§ PROVIDED INFORMATION
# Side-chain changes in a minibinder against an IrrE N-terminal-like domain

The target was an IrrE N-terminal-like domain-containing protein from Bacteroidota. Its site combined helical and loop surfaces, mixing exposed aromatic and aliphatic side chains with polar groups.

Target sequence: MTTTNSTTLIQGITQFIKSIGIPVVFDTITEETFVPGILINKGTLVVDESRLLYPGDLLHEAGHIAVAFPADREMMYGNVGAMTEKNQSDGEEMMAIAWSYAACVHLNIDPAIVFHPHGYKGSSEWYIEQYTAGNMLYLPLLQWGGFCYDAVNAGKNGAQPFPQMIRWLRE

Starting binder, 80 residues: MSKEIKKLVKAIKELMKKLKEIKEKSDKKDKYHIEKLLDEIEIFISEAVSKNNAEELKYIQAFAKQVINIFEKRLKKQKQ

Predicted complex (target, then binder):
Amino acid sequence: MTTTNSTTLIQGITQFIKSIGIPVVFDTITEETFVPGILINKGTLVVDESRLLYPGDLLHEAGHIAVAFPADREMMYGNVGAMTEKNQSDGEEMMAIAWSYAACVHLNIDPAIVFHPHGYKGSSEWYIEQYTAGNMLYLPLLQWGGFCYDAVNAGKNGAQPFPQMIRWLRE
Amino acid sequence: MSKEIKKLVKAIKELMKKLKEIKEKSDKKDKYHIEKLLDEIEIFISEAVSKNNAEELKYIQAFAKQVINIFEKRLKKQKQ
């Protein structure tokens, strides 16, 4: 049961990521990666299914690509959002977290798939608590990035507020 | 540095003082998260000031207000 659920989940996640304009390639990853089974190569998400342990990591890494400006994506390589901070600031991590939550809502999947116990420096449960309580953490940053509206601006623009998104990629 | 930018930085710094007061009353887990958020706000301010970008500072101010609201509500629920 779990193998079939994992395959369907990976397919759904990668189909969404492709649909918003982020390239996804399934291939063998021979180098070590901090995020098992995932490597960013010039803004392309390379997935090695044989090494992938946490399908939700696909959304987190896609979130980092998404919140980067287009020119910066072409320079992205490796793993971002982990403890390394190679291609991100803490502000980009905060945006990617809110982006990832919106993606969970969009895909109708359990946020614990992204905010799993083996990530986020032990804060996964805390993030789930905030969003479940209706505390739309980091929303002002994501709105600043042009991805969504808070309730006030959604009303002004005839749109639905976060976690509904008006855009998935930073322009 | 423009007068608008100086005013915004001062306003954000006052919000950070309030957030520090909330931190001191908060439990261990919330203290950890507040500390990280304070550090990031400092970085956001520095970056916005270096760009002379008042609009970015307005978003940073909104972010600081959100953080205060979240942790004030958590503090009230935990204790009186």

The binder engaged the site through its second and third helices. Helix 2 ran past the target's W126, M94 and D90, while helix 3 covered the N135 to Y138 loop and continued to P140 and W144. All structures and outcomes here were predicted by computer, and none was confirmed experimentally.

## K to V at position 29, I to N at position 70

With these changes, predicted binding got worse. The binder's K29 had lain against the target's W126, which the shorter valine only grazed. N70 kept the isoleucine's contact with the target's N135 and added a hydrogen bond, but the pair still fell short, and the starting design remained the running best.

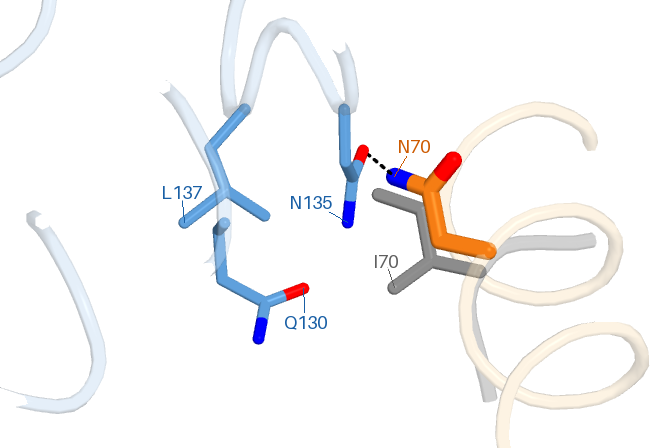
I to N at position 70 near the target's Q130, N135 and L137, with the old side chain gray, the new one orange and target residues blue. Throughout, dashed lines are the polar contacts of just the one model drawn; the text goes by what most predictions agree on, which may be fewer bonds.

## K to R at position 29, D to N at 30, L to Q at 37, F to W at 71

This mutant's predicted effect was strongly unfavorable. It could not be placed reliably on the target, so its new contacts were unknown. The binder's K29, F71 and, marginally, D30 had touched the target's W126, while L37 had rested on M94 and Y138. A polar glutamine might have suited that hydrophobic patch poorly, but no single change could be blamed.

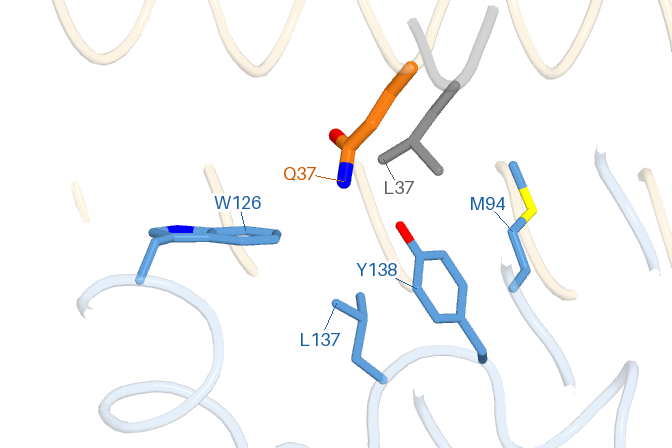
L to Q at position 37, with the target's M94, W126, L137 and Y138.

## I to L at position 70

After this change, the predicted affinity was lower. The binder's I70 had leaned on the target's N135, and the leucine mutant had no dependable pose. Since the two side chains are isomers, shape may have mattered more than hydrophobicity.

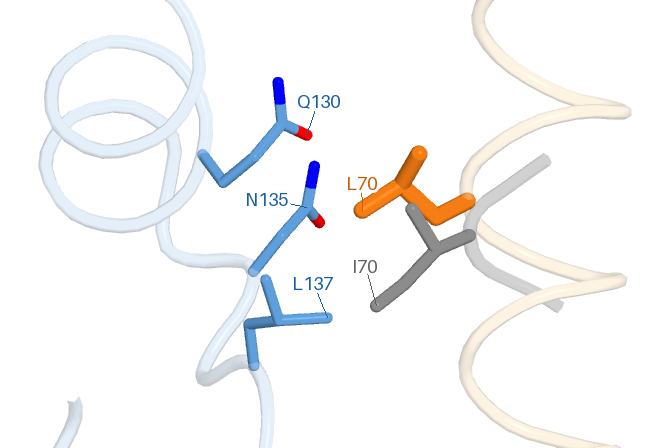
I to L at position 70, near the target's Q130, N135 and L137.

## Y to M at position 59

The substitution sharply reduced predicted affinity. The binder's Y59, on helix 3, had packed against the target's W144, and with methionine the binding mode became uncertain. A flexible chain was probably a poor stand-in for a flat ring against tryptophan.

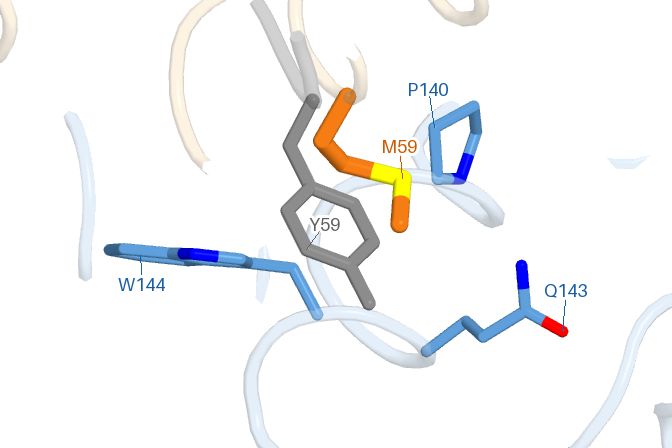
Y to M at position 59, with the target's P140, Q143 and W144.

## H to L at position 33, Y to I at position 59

§ WHAT THE EXERCISE ASKS
Give the total number of lines in the entries that contain the word "affinity", with no other words.

§ ANSWER SECTION
2